Na pewno zmęczenie, nie tylko fizyczne, ale również psychiczne potyczką z „Białą Gwiazdą” dało znać o sobie. Mecz rozgrywany był dość późno. Trener miejscowej drużyny nie dysponował podstawową rozgrywającą, ale i bez niej jego podopieczne poradziły sobie z góralkami. Przewyższały nowotarżanki warunkami fizycznymi, a tym samym mocą na deskach.
- Gdyby ten mecz rozgrywany był w innym terminie i zagralibyśmy w mocniejszym składzie, to można byłoby pokusić się o lepszy rezultat.
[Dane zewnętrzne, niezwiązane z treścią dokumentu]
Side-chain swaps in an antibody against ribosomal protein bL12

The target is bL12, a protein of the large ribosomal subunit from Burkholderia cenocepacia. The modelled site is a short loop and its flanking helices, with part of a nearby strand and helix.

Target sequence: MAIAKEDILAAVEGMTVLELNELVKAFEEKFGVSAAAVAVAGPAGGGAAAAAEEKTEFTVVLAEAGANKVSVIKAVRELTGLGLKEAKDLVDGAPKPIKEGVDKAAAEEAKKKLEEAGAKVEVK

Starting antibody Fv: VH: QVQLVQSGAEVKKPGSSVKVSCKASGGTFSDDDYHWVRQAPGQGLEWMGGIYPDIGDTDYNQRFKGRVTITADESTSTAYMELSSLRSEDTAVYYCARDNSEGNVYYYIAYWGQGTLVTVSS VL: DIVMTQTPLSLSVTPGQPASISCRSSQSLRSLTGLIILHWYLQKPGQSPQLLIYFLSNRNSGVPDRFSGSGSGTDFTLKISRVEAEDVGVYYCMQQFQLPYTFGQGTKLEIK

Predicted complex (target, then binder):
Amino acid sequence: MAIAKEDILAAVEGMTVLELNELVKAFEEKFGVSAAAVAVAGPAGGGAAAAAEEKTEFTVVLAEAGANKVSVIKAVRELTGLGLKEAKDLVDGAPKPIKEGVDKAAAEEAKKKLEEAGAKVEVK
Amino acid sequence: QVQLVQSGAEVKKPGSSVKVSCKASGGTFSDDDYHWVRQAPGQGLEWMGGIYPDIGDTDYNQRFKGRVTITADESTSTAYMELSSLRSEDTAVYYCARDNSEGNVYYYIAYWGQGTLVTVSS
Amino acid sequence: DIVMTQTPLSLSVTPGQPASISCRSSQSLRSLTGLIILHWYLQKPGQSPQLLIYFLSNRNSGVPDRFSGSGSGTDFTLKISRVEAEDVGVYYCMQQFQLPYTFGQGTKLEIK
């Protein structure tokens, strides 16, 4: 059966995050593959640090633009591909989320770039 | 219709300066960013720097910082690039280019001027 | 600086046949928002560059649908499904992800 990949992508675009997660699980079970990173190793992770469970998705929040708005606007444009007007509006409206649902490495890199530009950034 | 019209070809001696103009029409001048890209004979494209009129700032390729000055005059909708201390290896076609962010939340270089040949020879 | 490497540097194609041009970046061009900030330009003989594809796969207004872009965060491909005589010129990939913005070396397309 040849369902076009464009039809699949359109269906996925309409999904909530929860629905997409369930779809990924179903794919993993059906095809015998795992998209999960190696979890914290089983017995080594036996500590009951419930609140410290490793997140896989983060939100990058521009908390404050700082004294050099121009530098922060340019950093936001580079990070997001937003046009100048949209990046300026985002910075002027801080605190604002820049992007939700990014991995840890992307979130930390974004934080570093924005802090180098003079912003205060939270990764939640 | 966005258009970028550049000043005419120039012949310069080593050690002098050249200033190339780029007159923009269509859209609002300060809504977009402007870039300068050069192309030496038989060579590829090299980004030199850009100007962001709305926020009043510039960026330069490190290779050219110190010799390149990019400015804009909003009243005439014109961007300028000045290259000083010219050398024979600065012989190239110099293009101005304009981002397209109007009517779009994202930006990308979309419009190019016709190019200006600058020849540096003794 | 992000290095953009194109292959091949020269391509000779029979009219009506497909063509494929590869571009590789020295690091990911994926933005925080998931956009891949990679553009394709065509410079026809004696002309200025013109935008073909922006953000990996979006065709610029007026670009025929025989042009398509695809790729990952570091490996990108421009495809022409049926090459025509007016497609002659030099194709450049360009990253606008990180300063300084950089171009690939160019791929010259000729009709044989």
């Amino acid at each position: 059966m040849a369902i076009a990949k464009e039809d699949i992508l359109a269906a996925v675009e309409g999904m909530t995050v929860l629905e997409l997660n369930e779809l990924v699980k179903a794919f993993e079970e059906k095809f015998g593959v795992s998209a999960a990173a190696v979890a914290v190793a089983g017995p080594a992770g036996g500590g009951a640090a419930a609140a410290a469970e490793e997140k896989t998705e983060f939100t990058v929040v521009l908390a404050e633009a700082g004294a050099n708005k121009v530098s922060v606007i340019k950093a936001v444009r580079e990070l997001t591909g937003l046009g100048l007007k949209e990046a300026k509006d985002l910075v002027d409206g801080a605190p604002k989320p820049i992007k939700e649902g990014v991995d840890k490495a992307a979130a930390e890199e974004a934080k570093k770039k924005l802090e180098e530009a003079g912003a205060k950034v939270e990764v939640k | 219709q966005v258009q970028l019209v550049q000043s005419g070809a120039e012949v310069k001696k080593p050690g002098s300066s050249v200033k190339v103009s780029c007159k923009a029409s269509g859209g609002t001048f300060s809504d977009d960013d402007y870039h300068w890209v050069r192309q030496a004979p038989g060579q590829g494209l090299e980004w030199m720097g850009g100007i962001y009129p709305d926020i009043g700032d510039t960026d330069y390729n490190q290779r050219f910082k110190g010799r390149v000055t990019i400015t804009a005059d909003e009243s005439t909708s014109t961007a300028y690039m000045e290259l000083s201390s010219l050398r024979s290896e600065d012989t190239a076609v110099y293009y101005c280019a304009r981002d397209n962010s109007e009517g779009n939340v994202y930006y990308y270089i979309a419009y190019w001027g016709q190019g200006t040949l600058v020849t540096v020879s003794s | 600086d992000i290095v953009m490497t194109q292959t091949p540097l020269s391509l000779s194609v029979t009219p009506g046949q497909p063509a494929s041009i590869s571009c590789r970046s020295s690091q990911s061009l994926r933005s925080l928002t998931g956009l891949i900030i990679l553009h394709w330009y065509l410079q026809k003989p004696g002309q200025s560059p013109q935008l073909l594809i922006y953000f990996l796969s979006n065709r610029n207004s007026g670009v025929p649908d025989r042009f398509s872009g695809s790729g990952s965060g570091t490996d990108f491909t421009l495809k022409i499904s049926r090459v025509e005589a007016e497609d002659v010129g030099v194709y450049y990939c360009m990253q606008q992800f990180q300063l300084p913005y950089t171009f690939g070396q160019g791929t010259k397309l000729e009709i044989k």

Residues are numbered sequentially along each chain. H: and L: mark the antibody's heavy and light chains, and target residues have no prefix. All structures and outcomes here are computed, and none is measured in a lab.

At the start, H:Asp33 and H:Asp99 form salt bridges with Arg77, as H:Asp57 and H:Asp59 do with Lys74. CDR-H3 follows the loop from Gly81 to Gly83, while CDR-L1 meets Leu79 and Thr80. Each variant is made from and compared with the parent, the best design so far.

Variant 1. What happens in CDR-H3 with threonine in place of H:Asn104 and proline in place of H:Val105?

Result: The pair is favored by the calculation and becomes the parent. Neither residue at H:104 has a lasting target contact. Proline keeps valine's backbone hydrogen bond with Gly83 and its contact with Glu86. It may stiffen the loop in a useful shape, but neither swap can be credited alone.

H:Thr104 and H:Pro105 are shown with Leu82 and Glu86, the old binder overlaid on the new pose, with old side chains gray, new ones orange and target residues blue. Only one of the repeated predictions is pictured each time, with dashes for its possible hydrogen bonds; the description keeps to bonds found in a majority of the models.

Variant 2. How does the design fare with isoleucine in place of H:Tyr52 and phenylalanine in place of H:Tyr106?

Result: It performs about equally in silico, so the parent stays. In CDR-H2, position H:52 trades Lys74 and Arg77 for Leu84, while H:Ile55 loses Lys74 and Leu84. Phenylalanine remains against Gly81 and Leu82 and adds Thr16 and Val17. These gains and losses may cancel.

Tym bardziej, iż miejscowy zespół nie miał liderki – mówi trener Górców, Mirosław Ćwikiel. – Myślę, że nawet o zwycięstwo. Trudno mi było zmotywować zespół do drugiego wysiłku w ciągu dnia. Przegraliśmy w paru elementach, ale tym najważniejszym była siła fizyczna gospodyń. W każdym elemencie obrony byliśmy słabsi. Pozwalaliśmy im bezkarnie wjeżdżać pod kosz.
Ikar Niepołomice – Gorce Steskal Nowy Targ 65:50 (17:8, 14:10, 25:21, 9:11)
Gorce Steskal; Lasak 22, Perhon 10, Rokiciak 10, Szopińska 4, Lasyk 2, Jachymiak 2, Cyrwus, Wolska, Pudzisz, Przybyło, Długopolska. Trener Mirosław Ćwikiel.